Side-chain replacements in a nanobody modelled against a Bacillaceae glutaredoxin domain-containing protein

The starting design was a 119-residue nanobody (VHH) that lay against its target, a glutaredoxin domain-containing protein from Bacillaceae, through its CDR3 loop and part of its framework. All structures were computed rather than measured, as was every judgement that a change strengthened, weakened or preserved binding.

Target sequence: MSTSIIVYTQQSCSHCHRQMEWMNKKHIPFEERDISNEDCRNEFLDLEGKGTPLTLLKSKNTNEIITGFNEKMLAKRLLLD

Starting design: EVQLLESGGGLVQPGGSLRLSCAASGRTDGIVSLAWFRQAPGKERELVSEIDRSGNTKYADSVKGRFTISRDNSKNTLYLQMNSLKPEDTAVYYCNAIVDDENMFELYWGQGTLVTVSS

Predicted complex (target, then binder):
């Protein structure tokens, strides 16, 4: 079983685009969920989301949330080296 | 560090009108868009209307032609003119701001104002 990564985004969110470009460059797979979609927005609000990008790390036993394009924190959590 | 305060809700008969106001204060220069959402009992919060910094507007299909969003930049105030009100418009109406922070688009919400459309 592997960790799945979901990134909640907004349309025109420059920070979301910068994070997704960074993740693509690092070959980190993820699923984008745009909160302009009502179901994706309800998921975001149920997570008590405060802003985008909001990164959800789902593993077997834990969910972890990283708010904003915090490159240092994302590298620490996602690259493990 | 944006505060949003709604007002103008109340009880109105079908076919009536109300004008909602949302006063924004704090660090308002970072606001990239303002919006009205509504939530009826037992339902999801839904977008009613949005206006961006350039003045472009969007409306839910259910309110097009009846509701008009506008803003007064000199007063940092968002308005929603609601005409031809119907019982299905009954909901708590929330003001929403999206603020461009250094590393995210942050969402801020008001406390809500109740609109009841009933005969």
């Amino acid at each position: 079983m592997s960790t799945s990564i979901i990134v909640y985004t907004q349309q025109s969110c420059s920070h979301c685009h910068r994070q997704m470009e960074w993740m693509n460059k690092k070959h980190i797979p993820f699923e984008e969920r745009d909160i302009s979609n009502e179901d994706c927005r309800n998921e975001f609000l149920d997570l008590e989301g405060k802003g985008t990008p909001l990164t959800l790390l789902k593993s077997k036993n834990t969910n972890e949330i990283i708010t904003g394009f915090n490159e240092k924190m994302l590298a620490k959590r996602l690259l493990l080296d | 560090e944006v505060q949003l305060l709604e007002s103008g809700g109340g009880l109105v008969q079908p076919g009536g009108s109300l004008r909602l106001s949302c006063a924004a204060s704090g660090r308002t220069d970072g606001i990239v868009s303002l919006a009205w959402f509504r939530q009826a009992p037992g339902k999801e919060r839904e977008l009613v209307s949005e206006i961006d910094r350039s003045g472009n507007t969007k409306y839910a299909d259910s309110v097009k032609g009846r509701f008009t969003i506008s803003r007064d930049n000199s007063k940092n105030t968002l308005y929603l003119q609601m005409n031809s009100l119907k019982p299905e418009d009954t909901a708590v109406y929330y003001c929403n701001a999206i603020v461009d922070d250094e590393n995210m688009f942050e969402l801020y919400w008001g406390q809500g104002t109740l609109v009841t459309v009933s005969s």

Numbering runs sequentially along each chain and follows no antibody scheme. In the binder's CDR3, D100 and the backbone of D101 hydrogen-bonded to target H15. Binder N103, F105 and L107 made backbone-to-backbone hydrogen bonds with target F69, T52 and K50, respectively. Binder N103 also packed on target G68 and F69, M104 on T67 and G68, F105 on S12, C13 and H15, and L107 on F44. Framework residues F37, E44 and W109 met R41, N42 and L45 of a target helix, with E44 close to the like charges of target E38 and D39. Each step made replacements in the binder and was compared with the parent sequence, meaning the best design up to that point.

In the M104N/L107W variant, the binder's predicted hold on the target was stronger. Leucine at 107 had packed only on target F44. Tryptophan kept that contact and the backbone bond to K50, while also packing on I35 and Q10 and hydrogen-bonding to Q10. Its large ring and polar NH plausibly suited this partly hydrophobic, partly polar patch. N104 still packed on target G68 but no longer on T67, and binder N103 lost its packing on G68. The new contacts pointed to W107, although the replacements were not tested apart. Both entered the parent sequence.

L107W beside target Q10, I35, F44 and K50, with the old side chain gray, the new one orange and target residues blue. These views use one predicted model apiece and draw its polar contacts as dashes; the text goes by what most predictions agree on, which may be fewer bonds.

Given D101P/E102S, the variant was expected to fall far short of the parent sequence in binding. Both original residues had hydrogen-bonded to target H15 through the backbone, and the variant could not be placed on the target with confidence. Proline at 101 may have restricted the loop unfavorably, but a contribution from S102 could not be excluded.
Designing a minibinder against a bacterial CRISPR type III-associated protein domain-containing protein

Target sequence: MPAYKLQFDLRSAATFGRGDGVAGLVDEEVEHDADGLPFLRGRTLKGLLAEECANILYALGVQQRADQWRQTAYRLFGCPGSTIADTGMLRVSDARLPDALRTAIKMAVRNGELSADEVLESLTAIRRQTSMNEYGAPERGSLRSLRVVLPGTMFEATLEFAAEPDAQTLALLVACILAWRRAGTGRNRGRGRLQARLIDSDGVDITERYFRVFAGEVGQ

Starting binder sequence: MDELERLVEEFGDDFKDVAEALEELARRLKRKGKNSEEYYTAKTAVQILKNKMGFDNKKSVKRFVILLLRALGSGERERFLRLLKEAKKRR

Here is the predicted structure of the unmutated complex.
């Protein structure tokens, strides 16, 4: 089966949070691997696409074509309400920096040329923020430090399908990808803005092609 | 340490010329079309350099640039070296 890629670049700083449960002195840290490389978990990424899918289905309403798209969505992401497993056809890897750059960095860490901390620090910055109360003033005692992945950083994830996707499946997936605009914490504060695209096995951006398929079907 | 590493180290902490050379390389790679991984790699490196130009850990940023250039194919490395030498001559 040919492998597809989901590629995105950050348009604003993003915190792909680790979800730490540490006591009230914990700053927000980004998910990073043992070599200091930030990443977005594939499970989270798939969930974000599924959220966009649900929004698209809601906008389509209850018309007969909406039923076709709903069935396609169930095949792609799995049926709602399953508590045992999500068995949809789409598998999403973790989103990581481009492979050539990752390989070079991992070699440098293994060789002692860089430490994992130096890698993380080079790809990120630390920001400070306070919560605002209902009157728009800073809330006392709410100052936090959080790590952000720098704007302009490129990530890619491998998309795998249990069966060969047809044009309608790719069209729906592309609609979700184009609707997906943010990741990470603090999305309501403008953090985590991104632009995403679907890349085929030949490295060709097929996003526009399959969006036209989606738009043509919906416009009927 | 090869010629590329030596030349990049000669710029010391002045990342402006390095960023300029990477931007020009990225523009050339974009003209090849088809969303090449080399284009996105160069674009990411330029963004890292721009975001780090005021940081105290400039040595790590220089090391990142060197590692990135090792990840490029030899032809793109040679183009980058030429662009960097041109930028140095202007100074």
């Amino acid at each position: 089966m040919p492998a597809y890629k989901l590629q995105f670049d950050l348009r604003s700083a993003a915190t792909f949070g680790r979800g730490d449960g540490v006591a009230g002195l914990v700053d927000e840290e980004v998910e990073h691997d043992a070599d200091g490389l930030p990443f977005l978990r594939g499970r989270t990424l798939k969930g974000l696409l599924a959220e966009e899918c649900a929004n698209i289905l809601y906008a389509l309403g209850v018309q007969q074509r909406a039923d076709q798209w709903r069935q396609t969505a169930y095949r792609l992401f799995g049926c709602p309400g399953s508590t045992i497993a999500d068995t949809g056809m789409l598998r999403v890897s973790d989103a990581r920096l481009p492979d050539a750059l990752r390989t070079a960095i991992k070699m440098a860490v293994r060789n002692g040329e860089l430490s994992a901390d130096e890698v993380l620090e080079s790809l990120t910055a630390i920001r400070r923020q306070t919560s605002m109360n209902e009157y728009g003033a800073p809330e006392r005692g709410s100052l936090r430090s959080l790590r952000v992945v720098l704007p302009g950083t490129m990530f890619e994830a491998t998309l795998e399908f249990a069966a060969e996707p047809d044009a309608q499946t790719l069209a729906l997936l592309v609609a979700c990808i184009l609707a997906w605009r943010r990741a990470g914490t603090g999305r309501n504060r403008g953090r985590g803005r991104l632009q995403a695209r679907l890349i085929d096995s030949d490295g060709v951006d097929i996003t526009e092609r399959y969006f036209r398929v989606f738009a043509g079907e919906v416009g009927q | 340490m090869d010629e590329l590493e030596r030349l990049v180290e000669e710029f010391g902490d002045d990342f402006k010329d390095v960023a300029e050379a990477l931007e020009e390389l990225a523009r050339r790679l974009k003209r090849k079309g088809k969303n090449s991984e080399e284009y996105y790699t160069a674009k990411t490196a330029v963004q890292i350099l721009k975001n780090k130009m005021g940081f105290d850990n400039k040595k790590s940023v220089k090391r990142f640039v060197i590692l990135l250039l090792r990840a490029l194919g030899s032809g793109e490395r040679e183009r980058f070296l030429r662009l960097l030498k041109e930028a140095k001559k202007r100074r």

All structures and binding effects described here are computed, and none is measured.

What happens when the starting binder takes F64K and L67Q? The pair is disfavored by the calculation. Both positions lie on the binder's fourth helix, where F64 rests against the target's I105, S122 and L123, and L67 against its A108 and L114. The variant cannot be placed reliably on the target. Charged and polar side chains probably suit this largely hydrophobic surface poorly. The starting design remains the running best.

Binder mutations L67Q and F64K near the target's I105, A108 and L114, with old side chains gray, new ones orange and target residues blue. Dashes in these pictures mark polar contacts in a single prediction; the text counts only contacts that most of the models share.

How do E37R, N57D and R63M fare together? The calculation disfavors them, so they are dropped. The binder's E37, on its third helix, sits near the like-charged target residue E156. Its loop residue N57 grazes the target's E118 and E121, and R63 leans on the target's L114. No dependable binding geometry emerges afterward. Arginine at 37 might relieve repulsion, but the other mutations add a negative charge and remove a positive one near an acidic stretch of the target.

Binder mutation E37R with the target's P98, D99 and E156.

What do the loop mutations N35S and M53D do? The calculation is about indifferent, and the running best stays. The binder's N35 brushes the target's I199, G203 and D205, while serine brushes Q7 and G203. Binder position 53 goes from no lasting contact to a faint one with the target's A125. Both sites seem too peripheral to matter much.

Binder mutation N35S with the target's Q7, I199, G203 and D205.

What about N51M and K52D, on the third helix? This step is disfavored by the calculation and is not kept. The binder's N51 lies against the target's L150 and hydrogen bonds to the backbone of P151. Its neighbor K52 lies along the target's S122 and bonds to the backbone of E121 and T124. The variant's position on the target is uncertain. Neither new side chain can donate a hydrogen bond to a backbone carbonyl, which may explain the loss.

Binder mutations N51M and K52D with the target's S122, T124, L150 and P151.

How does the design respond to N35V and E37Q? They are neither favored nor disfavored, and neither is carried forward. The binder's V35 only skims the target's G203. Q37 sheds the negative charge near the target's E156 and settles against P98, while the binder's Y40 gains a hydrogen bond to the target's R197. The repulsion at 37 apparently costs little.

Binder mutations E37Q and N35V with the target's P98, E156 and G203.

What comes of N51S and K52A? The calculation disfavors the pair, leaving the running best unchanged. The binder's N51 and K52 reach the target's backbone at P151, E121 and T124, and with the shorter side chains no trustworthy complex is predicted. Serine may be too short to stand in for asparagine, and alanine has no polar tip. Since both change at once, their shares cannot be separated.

### What is being asked
Go through the material line by line, tally each line containing "structures", and give the total only.

### Result of this exercise
2